Here we see the emergence of a certain vision of the human being, who is said to be able to flourish only if governed by his or her desires of the moment.
Here we see the emergence of a certain vision of the human being, who is said to be able to flourish only if governed by his or her desires of the moment. This anthropology is quite unrealistic. It assumes that individuals are as if alone in the world, and can determine and change themselves as they please, solely according to the desires they do or don’t have, or cease to have, in their immediate environment, without any critical, interpretative, or even speculative perspective.
And this independence is blind since, not content with rejecting a priori any considerations that might contradict it, it claims to owe nothing to the discourses that legitimize and therefore encourage (or even arouse) the appetites it seeks to satisfy.
Anthropology without thought
It’s not hard to see all the things that this vision of human beings makes trivial and beneficial, besides changing “partners”: avoiding offspring that would get in the way of enjoying life, and eliminating the unborn child if it gets in the way — or conversely having one made if procreation fails; practicing “sexuality without being in love” (as the doctor quoted above puts it); marrying or cohabiting without the other person’s sexual identity being of the slightest importance; and finally, when aging and illness not only prevent the fulfillment of desires, but even dry them up, asking to be eliminated “out of compassion,” or cutting short one’s own frustrating, irreversible decline.

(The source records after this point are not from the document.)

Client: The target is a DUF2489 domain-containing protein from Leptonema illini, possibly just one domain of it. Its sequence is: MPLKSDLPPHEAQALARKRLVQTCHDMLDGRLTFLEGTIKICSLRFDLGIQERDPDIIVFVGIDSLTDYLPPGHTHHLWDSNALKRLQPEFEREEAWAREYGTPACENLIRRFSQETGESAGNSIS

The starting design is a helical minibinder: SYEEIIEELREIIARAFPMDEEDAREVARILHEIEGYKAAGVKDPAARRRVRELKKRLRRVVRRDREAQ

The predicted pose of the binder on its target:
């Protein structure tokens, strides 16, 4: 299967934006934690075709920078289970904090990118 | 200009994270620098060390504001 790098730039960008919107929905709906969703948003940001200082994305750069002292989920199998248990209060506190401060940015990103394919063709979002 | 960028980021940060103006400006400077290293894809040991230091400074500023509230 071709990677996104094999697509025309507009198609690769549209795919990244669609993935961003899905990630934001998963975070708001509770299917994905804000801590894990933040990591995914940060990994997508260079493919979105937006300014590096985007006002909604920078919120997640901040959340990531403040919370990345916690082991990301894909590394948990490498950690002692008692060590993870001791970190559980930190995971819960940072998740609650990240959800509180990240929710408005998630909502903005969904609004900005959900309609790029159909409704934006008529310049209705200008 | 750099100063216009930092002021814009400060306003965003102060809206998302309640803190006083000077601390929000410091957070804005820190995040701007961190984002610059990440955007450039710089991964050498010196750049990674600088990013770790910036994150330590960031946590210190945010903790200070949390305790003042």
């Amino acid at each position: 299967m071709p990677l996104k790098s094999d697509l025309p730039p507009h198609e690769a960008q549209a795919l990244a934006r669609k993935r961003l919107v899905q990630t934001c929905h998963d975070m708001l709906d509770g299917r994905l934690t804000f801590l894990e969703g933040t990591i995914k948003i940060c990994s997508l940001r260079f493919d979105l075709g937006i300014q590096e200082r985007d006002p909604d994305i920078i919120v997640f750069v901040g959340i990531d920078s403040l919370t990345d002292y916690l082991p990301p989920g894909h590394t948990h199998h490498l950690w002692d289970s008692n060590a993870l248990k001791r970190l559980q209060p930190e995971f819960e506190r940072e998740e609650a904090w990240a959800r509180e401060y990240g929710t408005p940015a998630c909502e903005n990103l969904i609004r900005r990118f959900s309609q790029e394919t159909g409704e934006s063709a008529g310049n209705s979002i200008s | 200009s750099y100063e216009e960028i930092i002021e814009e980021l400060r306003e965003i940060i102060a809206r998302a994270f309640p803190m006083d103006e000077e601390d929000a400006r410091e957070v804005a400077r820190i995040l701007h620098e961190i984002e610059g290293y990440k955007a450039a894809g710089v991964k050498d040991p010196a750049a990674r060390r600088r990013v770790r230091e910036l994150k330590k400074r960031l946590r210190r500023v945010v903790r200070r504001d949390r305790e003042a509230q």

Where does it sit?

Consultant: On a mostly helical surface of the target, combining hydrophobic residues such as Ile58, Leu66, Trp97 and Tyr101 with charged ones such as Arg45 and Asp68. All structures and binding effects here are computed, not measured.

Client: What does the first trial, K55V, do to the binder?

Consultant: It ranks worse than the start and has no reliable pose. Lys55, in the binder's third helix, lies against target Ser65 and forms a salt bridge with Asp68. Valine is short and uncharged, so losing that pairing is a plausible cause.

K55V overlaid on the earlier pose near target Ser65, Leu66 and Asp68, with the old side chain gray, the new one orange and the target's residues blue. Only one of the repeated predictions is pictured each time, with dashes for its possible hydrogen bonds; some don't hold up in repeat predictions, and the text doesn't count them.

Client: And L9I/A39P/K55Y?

“Societal” struggles thus ultimately lead to solitude, as a prelude to dissolution into a nothingness where the exhaustion of desire deprives existence of all motivation.
The absence of a destination is a good explanation for these erratic itineraries. There’s virtually no thought: Thinking is limited to arguments and tactics to obtain the concrete, technical, and legal means to satisfy desires and ward off inconveniences.

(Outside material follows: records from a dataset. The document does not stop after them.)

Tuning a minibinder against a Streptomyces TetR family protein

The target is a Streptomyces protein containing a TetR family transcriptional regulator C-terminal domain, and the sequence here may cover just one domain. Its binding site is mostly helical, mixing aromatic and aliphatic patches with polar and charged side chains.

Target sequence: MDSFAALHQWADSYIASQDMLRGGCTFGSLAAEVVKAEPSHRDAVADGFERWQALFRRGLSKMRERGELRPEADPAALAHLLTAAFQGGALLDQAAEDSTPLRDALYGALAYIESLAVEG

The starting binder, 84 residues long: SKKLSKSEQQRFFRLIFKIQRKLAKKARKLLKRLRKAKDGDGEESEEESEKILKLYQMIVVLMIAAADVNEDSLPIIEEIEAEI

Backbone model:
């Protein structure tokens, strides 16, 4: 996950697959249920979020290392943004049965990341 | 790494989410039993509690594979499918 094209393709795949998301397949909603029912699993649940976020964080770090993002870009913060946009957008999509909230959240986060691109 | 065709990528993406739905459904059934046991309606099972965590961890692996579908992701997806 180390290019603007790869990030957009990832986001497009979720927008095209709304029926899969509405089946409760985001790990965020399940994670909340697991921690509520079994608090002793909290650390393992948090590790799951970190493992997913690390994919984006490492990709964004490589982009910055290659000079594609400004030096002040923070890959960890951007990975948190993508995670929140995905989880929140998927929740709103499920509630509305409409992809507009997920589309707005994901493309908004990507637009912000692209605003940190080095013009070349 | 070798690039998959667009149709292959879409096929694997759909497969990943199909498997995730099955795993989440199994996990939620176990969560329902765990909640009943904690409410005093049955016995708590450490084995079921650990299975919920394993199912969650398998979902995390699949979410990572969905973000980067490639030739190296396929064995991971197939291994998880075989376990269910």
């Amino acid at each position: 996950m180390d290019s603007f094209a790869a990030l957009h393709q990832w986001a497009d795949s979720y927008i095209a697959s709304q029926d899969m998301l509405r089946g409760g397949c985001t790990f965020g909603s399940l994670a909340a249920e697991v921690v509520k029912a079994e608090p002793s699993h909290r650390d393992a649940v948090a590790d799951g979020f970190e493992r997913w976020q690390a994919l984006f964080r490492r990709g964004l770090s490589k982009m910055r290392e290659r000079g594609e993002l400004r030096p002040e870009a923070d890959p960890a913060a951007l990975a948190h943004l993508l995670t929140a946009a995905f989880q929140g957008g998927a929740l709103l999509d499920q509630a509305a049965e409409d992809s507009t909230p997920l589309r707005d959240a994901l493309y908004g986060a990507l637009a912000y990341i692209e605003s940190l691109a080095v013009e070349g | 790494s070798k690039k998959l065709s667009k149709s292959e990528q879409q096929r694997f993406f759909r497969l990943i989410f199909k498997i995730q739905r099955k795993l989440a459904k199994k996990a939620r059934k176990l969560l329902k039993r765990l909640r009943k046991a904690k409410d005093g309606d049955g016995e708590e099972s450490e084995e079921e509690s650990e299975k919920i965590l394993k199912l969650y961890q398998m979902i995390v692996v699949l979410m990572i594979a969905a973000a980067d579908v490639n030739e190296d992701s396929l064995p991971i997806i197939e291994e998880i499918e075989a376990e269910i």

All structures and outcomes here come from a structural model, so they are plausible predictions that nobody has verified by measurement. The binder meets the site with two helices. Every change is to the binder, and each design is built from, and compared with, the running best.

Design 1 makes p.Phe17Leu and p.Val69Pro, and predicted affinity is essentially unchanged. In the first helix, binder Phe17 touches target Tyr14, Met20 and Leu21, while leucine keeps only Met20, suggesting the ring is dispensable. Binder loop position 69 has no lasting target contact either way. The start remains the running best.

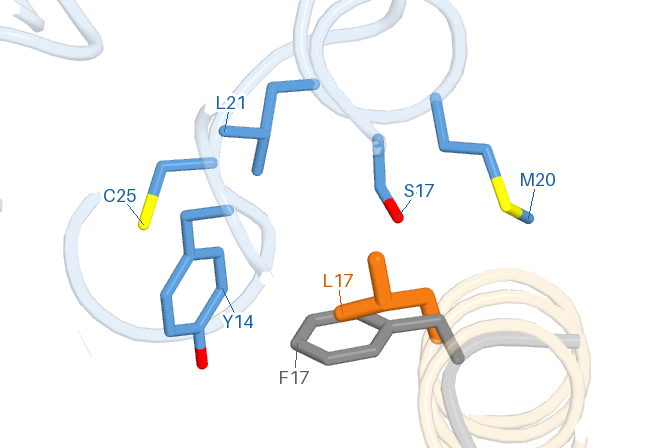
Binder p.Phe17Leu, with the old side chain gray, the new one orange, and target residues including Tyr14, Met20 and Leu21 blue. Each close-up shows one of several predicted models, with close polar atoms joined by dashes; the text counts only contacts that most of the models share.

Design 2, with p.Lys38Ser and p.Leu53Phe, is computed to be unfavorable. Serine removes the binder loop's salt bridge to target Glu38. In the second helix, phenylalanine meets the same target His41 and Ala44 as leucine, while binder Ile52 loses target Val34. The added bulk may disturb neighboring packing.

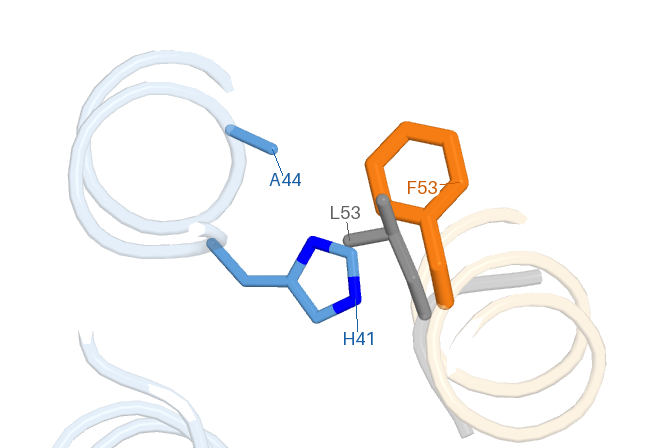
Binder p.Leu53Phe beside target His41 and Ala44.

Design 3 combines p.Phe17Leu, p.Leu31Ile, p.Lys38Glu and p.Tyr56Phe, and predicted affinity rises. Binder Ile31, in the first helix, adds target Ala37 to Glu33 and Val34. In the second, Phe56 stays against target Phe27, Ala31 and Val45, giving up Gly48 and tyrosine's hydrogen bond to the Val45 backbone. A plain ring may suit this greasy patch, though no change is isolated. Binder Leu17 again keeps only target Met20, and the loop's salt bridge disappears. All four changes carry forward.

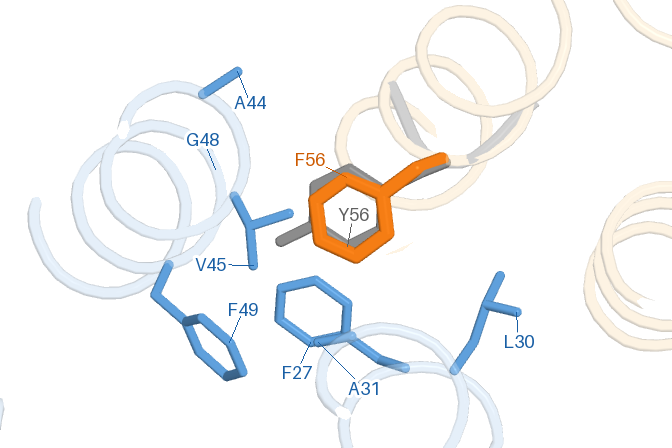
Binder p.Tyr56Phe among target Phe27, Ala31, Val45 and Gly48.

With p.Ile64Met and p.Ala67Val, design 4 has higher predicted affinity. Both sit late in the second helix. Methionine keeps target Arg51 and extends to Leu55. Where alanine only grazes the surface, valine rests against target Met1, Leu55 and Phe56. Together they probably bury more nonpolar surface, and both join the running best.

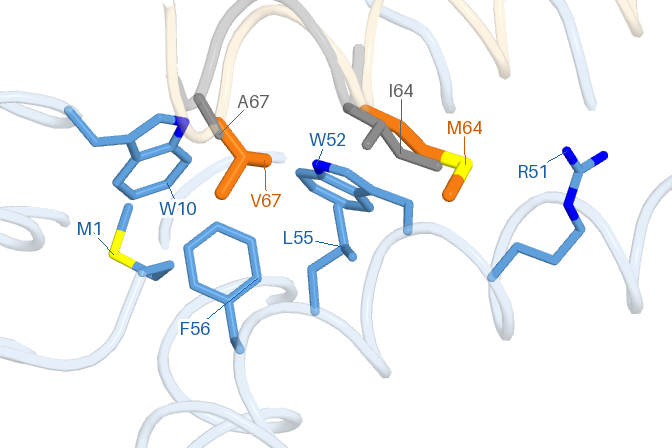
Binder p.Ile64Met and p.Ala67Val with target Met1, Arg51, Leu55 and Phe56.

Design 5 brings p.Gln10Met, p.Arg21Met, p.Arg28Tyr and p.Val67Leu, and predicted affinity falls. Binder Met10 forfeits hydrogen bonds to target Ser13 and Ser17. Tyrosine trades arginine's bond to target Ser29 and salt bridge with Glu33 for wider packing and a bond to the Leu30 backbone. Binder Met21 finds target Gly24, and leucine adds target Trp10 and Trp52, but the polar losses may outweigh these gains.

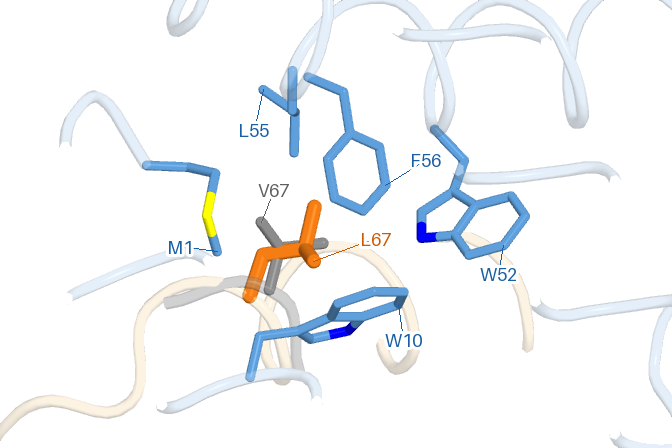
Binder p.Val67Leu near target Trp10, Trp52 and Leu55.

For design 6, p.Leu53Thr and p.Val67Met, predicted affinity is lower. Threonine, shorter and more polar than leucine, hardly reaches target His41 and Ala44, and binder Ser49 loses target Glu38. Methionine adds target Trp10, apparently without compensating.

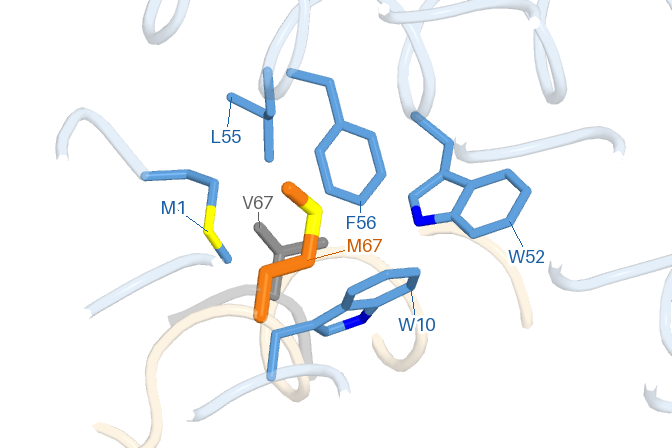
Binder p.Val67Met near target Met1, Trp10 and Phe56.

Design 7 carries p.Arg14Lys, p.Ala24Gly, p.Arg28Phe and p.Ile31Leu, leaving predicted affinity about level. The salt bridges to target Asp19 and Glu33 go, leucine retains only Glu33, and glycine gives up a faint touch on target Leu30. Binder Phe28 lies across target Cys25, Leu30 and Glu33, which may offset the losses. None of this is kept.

Of course, this short-sighted pragmatism doesn’t hold up well — and not only in the face of beliefs (still predominant outside the secularized West) that open up horizons beyond direct and contradictory experience.
Truth of faith and human wisdom
For the massive “societal” movements are based on a defeat of thought. The arbitrary dogma that inspires them and that they promote is that individual autonomy is both desirable and possible, with the whole of society having no other raison d’être than to serve it.
But this is an illusion, for while each person is unique, he or she is only the center of his or her own particular — and therefore partial — vision of the world. And each person remains to varying degrees dependent on others, in an interplay of solidarity and, with some people, active reciprocities.
This is supremely exemplified in the privileged union between a man and a woman, both singular, which is much more than the alliance of two egos. The very essence of this union is to broaden and deepen the desire that led to its formalization, becoming fruitful through children who will not remain enclosed within it, but will share the life received far beyond the family circle.
That this union should not be broken reflects the extension of the desires of the moment into the infinite. God says in the Bible that “it is not good that the man should be alone” (Gen 2:18). This is not only a truth of faith. It’s also the timeless wisdom of mankind. And it’s what gives us the strength to resist “societal” reforms.